- Flag Coat of arms
- Coordinates (Skarżysko Kościelne): 51°8′15″N 20°54′51″E﻿ / ﻿51.13750°N 20.91417°E
- Country: Poland
- Voivodeship: Świętokrzyskie
- County: Skarżysko
- Seat: Skarżysko Kościelne

Area
- • Total: 53.24 km^{2} (20.56 sq mi)

Population (2006)
- • Total: 6,188
- • Density: 120/km^{2} (300/sq mi)
- Website: http://www.skarzysko.com.pl

= Gmina Skarżysko Kościelne =

Gmina Skarżysko Kościelne is a rural gmina (administrative district) in Skarżysko County, Świętokrzyskie Voivodeship, in south-central Poland. Its seat is the village of Skarżysko Kościelne, which lies approximately 3 km north of Skarżysko-Kamienna and 36 km north-east of the regional capital Kielce.

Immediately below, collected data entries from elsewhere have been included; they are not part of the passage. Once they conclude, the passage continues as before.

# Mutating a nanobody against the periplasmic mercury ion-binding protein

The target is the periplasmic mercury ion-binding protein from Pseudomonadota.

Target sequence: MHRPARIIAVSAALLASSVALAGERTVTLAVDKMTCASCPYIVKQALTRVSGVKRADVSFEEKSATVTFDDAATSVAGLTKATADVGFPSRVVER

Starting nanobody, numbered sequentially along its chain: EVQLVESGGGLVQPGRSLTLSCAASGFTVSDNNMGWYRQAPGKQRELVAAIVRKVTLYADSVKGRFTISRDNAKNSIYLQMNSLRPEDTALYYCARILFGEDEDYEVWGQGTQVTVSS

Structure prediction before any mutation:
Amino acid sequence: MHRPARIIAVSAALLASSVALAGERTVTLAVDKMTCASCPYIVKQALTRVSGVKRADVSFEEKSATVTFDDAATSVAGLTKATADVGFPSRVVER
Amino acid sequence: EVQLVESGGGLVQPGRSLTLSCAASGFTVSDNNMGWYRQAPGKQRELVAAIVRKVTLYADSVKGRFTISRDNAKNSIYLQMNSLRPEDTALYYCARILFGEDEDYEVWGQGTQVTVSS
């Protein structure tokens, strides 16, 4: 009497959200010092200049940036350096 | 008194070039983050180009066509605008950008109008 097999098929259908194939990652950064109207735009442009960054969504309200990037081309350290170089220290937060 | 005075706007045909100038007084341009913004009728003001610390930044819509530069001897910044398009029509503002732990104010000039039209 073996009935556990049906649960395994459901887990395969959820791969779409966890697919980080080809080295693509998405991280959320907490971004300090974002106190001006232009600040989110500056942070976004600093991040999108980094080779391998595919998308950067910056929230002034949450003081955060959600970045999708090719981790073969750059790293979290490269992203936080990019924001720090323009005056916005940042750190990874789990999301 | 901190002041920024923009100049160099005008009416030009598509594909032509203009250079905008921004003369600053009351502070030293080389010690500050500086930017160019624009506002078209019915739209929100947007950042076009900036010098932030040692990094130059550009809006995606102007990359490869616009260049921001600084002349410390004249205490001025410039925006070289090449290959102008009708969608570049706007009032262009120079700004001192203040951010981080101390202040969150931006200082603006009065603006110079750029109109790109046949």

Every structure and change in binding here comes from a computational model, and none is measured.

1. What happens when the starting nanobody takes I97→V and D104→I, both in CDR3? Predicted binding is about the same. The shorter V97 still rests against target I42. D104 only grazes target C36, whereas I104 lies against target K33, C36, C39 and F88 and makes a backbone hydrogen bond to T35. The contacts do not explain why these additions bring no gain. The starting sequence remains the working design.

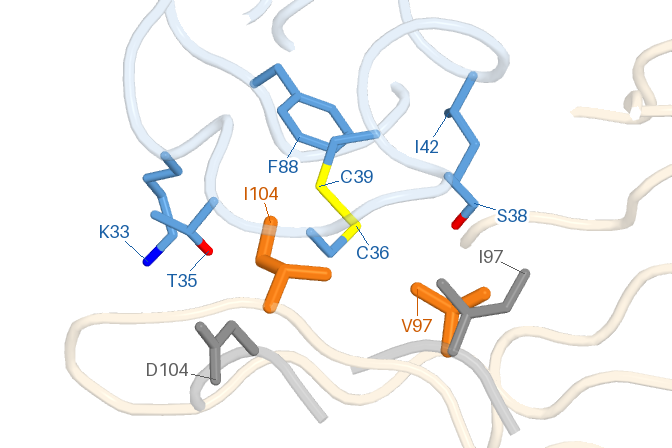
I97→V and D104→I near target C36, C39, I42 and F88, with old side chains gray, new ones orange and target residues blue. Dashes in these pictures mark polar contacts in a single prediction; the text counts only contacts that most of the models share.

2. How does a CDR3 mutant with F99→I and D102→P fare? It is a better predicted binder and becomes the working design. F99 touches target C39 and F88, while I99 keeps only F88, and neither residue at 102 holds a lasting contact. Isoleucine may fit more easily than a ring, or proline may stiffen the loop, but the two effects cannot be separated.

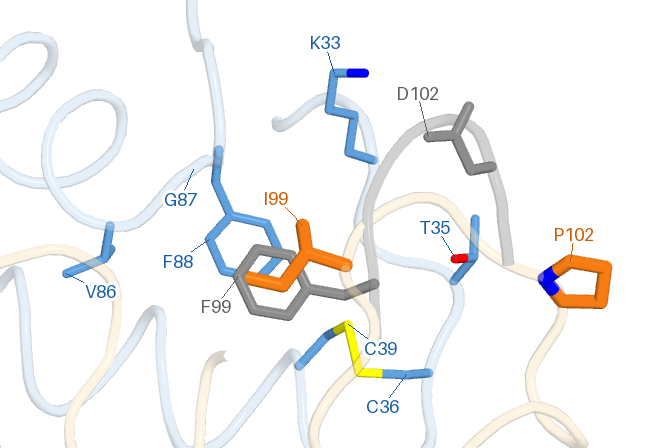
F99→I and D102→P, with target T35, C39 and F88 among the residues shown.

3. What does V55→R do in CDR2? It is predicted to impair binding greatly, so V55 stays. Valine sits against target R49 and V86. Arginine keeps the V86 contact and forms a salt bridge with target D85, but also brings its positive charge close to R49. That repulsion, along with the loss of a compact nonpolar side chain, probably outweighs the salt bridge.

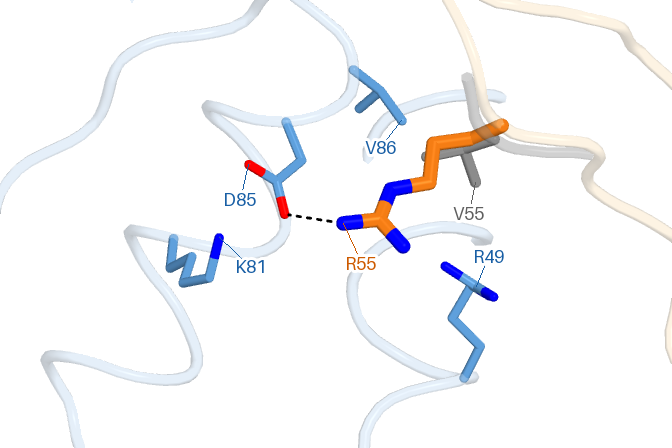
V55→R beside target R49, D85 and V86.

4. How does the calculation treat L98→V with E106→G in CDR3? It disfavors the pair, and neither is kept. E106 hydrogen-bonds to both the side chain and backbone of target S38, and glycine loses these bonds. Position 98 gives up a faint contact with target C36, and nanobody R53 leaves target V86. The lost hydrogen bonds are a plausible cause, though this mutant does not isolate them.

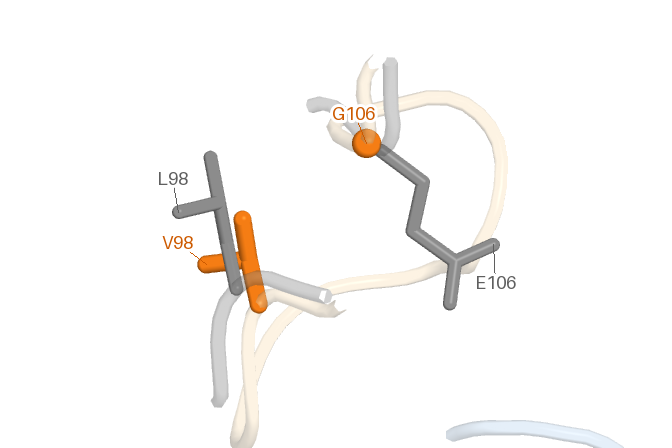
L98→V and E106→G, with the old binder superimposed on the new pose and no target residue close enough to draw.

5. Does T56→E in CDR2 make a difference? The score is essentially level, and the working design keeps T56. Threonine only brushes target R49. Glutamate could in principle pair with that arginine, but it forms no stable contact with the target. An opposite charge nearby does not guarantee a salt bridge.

The gmina covers an area of 53.24 km2, and as of 2006 its total population is 6,188.

==Villages==
Gmina Skarżysko Kościelne contains the villages and settlements of Grzybowa Góra, Kierz Niedźwiedzi, Lipowe Pole Plebańskie, Lipowe Pole Skarbowe, Majków, Michałów, Skarżysko Kościelne and Świerczek.

==Neighbouring gminas==
Gmina Skarżysko Kościelne is bordered by the town of Skarżysko-Kamienna and by the gminas of Mirów, Mirzec, Szydłowiec and Wąchock.